In Memory of My First Satanic Hero: George Carlin

Long before I was exposed to Romantic Satanism, the radical tradition spearheaded by English Romanticism’s “Satanic Lord,”1 George Gordon Lord Byron, I was heavily influenced by another irreverent George: comedy legend George Carlin (May 12, 1937 – June 22, 2008).

I am proud to proclaim George Carlin my lifelong hero. Having had the privilege of seeing him perform onstage twice, having been lucky enough to meet the man before he died (yes, died, not passed away or expired), and having had the honor to teach a class on Carlin’s comedy as a guest lecturer for a “Comic Vision” course are some of the finest memories of my life. Eight years ago today, news of Carlin’s death was broken to me by my mother, who knew it would strike me like the death of a close family member or mentor. Not a day has gone by without Carlin being abundantly present in my thoughts, however, and I have every intention of sharing his genuine genius with my own family in the hope that my children will not only be brought unparalleled laughter but will also learn fundamental lessons in freethinking in the process. That, of course, was the case with this Carlin aficionado.

George Carlin loomed large over my youth, and it is fair to say that he was the most significant influence on me during my formative years. Everyone in my childhood home was a Carlin fan, and his peerless comedic wit brought ceaseless laughter to our household. I grew up cherishing Carlin as someone who was funny as Hell, surely, but I admired Carlin much more for the invaluable lessons I learned from his unique social commentary. Ever comedy’s matchless wordsmith, Carlin made me hyperaware of the power of language, and from the razor-sharp wit he vocalized in his own poetic (and often perverse) rhetoric I learned the value of untrammeled free speech, the importance of questioning all things, and the need to drag all sacred cows to the satirical slaughterhouse.

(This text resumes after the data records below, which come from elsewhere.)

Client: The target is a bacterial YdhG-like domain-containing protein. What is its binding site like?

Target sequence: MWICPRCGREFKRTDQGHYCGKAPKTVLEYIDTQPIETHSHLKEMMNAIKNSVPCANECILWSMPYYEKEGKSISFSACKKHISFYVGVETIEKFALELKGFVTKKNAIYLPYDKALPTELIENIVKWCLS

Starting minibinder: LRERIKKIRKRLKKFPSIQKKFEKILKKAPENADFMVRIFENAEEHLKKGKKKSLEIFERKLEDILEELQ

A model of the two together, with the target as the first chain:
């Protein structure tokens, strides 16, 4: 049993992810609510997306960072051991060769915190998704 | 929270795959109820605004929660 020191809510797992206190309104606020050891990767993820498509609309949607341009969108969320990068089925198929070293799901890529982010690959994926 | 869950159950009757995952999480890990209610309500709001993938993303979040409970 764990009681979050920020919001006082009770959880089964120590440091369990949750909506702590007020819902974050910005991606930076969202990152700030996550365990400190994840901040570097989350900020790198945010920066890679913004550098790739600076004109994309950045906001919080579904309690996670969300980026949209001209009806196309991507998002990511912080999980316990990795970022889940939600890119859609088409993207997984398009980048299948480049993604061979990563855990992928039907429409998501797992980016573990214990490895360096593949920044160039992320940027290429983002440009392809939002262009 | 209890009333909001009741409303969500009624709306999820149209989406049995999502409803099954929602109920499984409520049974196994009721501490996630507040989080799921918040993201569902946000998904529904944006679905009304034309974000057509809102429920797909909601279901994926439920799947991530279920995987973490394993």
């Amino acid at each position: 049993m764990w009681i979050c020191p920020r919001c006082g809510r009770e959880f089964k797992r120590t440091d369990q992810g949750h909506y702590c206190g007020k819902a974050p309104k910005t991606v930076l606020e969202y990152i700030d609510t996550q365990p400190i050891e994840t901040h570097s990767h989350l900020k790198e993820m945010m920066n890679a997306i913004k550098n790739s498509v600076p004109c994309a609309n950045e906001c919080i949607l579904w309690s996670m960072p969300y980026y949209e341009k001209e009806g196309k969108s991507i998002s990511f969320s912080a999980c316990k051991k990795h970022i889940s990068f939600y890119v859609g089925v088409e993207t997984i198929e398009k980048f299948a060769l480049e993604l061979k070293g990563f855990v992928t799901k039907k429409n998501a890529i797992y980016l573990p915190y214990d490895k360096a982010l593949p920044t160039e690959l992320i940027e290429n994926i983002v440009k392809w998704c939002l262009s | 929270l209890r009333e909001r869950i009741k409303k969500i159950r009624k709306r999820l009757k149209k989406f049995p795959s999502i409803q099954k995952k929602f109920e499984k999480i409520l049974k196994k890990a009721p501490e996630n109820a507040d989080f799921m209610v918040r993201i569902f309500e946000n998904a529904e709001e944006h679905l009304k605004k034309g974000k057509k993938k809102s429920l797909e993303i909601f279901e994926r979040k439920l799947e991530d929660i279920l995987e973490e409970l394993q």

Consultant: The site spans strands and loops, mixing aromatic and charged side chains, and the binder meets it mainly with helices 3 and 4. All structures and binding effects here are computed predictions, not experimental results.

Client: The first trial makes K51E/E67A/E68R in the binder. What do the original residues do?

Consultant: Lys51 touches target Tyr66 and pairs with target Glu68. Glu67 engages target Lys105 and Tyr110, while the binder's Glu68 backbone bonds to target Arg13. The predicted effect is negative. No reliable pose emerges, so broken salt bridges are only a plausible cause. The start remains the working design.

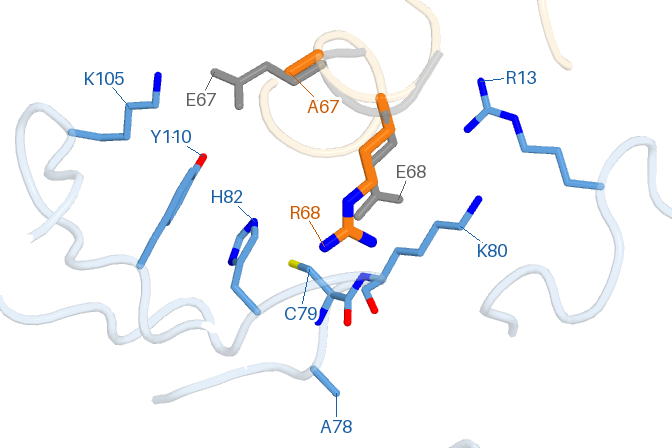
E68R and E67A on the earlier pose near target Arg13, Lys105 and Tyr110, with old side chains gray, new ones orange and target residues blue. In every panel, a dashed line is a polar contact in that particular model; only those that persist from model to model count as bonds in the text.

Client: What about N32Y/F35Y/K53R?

I saw Carlin’s HBO stand-up special You Are All Diseased (1999) when I was twelve years old, and his all-out assault on not only organized religion but on God Himself—the “invisible man living in the sky”—struck a chord with me. “Between you and me,” he boldly stated from the stage, “in any decently run universe, this Guy would have been out on His all-powerful ass a long time ago.” Carlin’s memorable blasphemous skit (“There Is No God”) undeniably put this fellow Catholic on a path to militant atheism/anti-theism, but I daresay it also put me on a path to Miltonic-Romantic Satanism as well. After all, wasn’t Lucifer the one who aspired to put God out on His all-powerful ass?

 

 

Years after seeing Carlin’s misanthropic magnum opus You Are All Diseased, I encountered Satan the Heaven-defying anti-hero of Milton’s epic poem Paradise Lost and embraced the radical tradition of Romantic Satanism the Miltonic arch-rebel inspired. During my studies of Romanticism’s “Satanic School,”2 I gained a new Satanic hero in George Gordon Lord Byron, whose life and poetry are remarkable monuments to irreverent wit and humor in their own right. Nevertheless, it was unquestionably George Carlin who was my first Satanic hero, who was the one to plant in my mind the Satanic seeds of doubt which would one day compel me to conclude that—as Carlin himself put it—“Satan is cool.”3

 

Christopher J. C.

 

Notes


1. Mario Praz, The Romantic Agony, trans. Angus Davidson (Cleveland and New York: The World Publishing Company, [1933] 1963), p. 81.
2. In the Preface to A Vision of Judgement (1821), Robert Southey alluded to Romantic icons Lord Byron and Percy Bysshe Shelley as heads of a “Satanic School”: “Men of diseased hearts and depraved imaginations, who, forming a system of opinions to suit their own unhappy course of conduct, have rebelled against the holiest ordinances of human society, and hating that revealed religion which, with all their efforts and bravadoes, they are unable entirely to disbelieve, labour to make others as miserable as themselves, by infecting them with a moral virus that eats into the soul! The school which they have set up may properly be called the Satanic School, for though their productions breathe the spirit of Belial in their lascivious parts, and the spirit of Moloch in those loathsome images of atrocities and horrors which they delight to represent, they are more especially characterised by a Satanic spirit of pride and audacious impiety, which still betrays the wretched feeling of hopelessness wherewith it is allied.” Quoted in C. L. Cline, “Byron and Southey: A Suppressed Rejoinder,” Keats-Shelley Journal, Vol. 3 (Winter, 1954), p. 30.
3. George Carlin, Brain Droppings (New York: Hyperion, 1997), p. 186.